■ **WHAT THE TASK ASKS**
Beginning at the line that includes "Heavy-chain p.Ser52Met/p.Gly53Ala with", return each line exactly through the end of the listing, and no line before it.

■ **DATA EXTRACTS**
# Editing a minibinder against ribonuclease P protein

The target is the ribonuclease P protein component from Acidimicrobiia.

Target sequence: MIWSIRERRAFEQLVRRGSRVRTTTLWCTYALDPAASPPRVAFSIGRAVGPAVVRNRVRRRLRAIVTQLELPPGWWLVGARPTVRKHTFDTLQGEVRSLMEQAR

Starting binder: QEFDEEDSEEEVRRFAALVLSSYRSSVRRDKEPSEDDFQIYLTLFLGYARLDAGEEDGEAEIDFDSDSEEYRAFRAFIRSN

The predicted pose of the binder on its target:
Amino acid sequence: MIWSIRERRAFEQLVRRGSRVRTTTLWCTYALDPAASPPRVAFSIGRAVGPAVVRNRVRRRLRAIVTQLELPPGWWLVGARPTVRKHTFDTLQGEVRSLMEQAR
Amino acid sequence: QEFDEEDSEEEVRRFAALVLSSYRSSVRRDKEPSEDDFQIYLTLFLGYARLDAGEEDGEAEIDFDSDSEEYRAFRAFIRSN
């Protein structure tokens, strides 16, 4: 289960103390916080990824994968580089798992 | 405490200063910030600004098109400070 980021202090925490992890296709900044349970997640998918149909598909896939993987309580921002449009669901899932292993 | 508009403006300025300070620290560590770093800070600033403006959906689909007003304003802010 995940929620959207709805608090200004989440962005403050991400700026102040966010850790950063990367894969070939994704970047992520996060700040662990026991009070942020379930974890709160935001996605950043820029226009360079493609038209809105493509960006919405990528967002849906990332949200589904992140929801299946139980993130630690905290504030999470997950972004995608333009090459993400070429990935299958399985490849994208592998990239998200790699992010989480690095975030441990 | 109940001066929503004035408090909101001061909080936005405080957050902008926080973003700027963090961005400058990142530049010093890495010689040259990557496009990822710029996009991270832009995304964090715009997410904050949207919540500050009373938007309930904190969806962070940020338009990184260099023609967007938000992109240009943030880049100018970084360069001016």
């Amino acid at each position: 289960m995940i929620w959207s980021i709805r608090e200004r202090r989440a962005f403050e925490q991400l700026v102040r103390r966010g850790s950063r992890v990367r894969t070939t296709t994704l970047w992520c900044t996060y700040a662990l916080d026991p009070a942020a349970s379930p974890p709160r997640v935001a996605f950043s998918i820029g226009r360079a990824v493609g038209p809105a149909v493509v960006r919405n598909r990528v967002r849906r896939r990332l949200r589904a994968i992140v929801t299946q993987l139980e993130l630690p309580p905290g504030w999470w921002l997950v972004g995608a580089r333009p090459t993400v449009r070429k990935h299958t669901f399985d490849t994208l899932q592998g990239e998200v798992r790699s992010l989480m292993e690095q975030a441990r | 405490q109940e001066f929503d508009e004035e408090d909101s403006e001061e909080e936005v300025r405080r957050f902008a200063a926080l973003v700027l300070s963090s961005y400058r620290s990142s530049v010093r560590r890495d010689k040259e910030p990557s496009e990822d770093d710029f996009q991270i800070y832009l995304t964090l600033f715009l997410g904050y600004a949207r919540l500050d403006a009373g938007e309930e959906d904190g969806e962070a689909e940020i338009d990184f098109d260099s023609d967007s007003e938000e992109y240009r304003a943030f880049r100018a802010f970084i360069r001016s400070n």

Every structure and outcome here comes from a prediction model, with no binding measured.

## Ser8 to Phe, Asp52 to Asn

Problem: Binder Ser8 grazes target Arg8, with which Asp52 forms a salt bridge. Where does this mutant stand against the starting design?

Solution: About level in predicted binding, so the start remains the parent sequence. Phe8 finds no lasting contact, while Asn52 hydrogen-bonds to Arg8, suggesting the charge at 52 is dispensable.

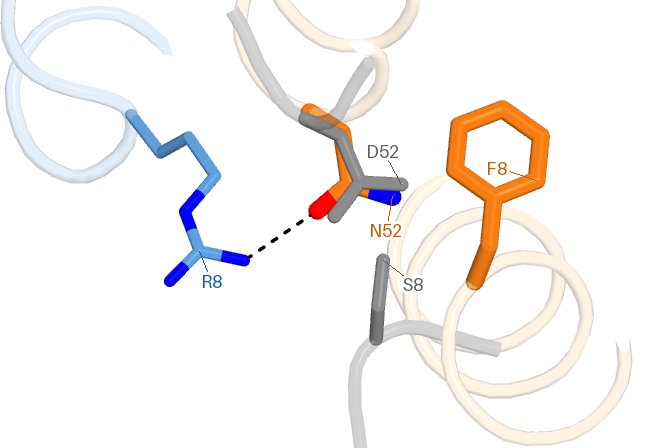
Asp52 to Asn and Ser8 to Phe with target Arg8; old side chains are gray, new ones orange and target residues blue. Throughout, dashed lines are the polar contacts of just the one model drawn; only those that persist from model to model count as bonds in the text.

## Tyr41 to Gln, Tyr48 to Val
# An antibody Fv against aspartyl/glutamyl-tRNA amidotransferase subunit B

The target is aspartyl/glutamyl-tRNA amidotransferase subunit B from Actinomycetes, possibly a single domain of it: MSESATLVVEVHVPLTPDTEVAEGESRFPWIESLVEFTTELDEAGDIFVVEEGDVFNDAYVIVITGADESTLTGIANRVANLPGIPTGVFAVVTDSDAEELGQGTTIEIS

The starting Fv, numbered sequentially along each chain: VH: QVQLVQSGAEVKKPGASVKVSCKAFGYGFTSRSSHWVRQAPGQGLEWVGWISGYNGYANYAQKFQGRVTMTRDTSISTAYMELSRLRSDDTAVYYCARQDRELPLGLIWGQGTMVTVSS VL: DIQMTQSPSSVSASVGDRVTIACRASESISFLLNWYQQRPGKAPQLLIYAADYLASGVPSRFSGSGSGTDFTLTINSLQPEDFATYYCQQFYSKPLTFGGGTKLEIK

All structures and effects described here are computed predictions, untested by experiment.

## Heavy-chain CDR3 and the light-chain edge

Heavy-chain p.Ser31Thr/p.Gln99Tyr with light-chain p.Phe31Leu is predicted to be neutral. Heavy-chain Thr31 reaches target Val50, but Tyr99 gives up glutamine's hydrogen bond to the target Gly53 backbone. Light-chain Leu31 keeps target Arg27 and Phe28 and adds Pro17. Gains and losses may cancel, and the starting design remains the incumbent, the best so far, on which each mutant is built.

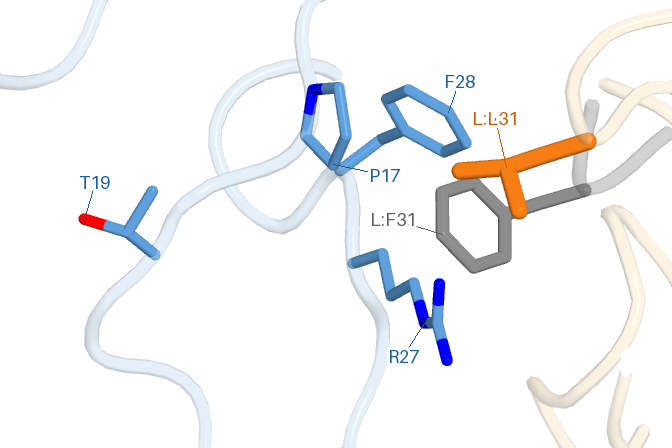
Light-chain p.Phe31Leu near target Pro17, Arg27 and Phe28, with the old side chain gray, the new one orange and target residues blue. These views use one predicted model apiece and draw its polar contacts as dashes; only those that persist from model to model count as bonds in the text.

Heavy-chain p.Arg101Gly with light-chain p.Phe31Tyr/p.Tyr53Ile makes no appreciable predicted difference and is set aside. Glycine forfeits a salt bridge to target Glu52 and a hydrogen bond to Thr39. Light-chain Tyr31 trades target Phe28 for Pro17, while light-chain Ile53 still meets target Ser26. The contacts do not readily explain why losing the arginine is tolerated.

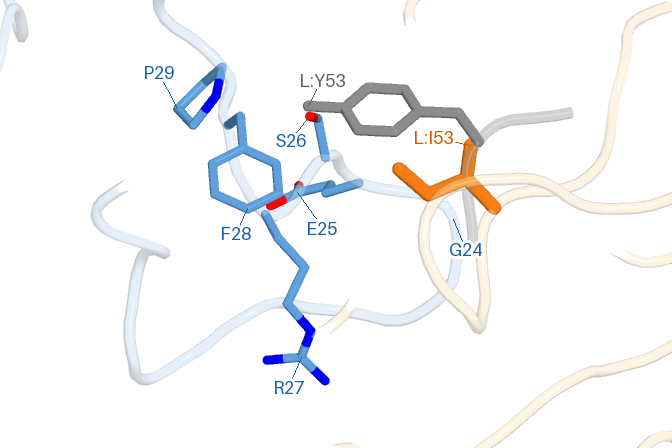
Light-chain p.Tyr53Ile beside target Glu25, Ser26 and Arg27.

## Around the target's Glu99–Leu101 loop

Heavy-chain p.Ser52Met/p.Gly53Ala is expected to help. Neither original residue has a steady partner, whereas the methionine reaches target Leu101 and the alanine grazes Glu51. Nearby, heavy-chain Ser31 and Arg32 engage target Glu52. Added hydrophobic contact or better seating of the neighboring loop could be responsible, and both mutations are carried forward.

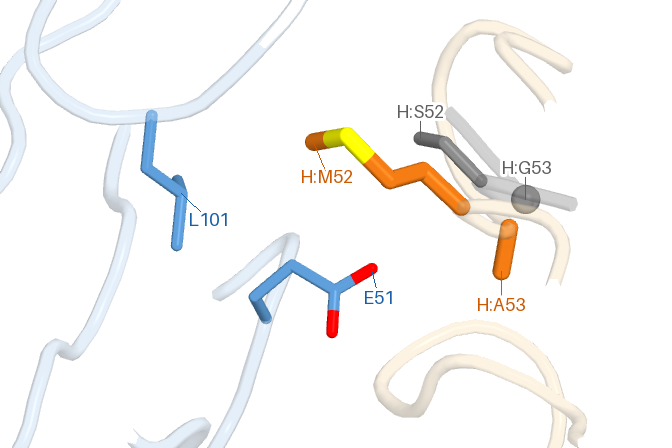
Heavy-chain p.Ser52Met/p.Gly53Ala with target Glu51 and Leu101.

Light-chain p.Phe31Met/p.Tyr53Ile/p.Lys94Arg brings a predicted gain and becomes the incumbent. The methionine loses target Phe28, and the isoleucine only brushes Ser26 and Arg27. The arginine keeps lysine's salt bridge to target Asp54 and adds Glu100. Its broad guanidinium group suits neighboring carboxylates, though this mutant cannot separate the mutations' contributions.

■ **ANSWER BELOW**
Heavy-chain p.Ser52Met/p.Gly53Ala with target Glu51 and Leu101.

Light-chain p.Phe31Met/p.Tyr53Ile/p.Lys94Arg brings a predicted gain and becomes the incumbent. The methionine loses target Phe28, and the isoleucine only brushes Ser26 and Arg27. The arginine keeps lysine's salt bridge to target Asp54 and adds Glu100. Its broad guanidinium group suits neighboring carboxylates, though this mutant cannot separate the mutations' contributions.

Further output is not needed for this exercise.